We started with a simple data augmentation technique. We took the under sample class and we did some dictionary based synonyms replacement of the nouns and verbs present to increase the total number of samples.

Original sentence : What can I do to improve my running skills?
Augmented data generated :
* What can I do to advance my running skills?* What can I do to better my running skills?* What can I do to correct my running know-how?* What can I do to correct my running proficiency?

It did helped in our case. There was a gain in accuracy of 1.4 – 2 percent.

Also, since this is a chatbot dataset and there are higher chances of making spelling mistakes. So, we need to take that into account too. One simple way to correct the spelling mistakes is to find the Levensthein distance

and map the word to it’s nearest neighbour when a spelling mistake is encountered.

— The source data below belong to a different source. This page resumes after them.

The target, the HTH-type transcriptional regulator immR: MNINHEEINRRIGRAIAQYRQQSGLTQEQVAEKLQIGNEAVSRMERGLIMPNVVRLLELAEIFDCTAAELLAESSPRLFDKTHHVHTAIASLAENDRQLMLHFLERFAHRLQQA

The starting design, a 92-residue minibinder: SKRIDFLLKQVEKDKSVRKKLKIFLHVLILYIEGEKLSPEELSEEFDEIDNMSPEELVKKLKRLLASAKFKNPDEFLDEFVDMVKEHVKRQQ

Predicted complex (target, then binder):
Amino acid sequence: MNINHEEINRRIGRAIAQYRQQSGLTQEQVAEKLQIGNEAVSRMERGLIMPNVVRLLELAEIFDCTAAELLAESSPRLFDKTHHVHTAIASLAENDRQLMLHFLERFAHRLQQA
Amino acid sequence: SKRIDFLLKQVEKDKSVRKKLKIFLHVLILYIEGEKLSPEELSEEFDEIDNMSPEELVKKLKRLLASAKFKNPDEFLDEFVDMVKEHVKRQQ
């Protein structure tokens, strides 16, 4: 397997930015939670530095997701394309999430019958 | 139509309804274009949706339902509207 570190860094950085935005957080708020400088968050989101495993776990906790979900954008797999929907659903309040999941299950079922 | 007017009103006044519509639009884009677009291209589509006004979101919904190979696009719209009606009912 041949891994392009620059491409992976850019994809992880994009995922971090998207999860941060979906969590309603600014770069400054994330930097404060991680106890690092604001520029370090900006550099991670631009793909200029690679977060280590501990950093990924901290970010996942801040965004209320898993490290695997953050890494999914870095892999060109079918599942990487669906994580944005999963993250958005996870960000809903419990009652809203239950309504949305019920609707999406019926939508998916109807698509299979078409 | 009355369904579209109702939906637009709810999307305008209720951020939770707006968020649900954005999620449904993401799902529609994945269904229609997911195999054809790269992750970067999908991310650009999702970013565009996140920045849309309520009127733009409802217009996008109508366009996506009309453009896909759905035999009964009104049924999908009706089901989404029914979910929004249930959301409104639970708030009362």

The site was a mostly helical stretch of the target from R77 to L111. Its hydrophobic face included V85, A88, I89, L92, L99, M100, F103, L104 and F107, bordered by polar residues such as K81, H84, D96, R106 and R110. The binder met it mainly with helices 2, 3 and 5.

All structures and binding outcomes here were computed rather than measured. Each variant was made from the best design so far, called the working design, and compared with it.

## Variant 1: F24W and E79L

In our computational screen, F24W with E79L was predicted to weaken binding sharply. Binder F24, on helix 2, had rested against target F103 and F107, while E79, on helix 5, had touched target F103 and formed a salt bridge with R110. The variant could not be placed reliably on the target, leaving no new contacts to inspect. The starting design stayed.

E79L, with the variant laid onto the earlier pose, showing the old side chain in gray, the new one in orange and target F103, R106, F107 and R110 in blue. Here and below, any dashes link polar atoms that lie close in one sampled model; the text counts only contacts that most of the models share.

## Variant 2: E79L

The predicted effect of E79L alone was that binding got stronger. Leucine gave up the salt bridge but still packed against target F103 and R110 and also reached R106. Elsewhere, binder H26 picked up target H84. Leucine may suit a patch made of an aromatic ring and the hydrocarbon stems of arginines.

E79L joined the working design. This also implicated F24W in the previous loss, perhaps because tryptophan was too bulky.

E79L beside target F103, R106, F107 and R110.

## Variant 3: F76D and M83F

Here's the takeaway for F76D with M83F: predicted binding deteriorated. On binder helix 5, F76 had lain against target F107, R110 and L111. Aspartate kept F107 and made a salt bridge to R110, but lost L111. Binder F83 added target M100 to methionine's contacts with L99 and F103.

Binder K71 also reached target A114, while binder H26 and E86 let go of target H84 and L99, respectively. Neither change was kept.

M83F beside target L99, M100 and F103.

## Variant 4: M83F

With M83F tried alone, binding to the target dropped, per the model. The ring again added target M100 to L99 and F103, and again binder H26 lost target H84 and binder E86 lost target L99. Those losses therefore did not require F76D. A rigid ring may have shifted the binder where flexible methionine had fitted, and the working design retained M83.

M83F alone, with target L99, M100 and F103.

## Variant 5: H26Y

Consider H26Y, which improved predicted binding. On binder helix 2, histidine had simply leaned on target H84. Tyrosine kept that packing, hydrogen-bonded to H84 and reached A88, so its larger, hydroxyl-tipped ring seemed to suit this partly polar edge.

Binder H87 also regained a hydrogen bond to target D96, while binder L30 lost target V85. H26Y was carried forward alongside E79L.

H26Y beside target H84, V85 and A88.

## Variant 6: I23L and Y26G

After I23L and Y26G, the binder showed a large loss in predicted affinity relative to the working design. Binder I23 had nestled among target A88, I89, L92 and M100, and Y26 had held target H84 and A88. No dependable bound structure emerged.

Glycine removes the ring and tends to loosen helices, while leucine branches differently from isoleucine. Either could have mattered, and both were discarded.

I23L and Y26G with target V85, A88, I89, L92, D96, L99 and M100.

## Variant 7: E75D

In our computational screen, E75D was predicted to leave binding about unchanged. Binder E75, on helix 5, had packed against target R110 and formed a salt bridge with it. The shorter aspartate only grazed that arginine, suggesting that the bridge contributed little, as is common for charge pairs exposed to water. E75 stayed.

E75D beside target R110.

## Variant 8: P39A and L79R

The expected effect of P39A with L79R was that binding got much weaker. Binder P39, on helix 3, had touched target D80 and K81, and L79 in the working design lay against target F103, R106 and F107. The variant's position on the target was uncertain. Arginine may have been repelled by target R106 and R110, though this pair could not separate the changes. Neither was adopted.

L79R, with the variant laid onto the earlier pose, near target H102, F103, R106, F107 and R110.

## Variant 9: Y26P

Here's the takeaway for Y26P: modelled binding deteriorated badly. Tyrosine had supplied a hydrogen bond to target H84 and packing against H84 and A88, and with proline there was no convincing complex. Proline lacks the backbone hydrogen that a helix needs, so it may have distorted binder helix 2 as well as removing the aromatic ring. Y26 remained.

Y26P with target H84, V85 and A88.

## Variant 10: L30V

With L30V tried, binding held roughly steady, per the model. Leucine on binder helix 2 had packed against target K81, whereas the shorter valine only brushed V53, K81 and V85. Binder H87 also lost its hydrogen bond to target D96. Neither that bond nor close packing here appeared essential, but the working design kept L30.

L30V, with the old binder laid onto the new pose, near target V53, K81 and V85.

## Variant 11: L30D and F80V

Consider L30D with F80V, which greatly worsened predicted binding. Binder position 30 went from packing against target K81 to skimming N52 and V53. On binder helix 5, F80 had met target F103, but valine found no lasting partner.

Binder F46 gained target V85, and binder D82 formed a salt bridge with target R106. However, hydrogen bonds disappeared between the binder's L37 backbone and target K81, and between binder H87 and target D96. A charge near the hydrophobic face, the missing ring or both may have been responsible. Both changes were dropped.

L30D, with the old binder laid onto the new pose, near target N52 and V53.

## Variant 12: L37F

A dictionary with vocabulary specific to the dataset can be used instead of a general English word dictionary for domain specific spelling correction. However, our dataset is very small and there is a high chance of a word which might be out of the dataset specific dictionary and hence we did not create a domain specific dictionary.

However, we tried a different approach. We took a key present in the keyboard and we mapped the nearest keys around it. It is very likely that the typo errors are due to pressing the nearby key in the keyboard to a specific character instead of the real one. So, we created a list of all the keys and their nearby distances. We also kept the nearby keys fixed to one surrounding key only. We then set a Mistake Probability P.

For any character C, swap it with another character C’ that is within d distance from C, and has an error probability greater than P. We predefined d and P.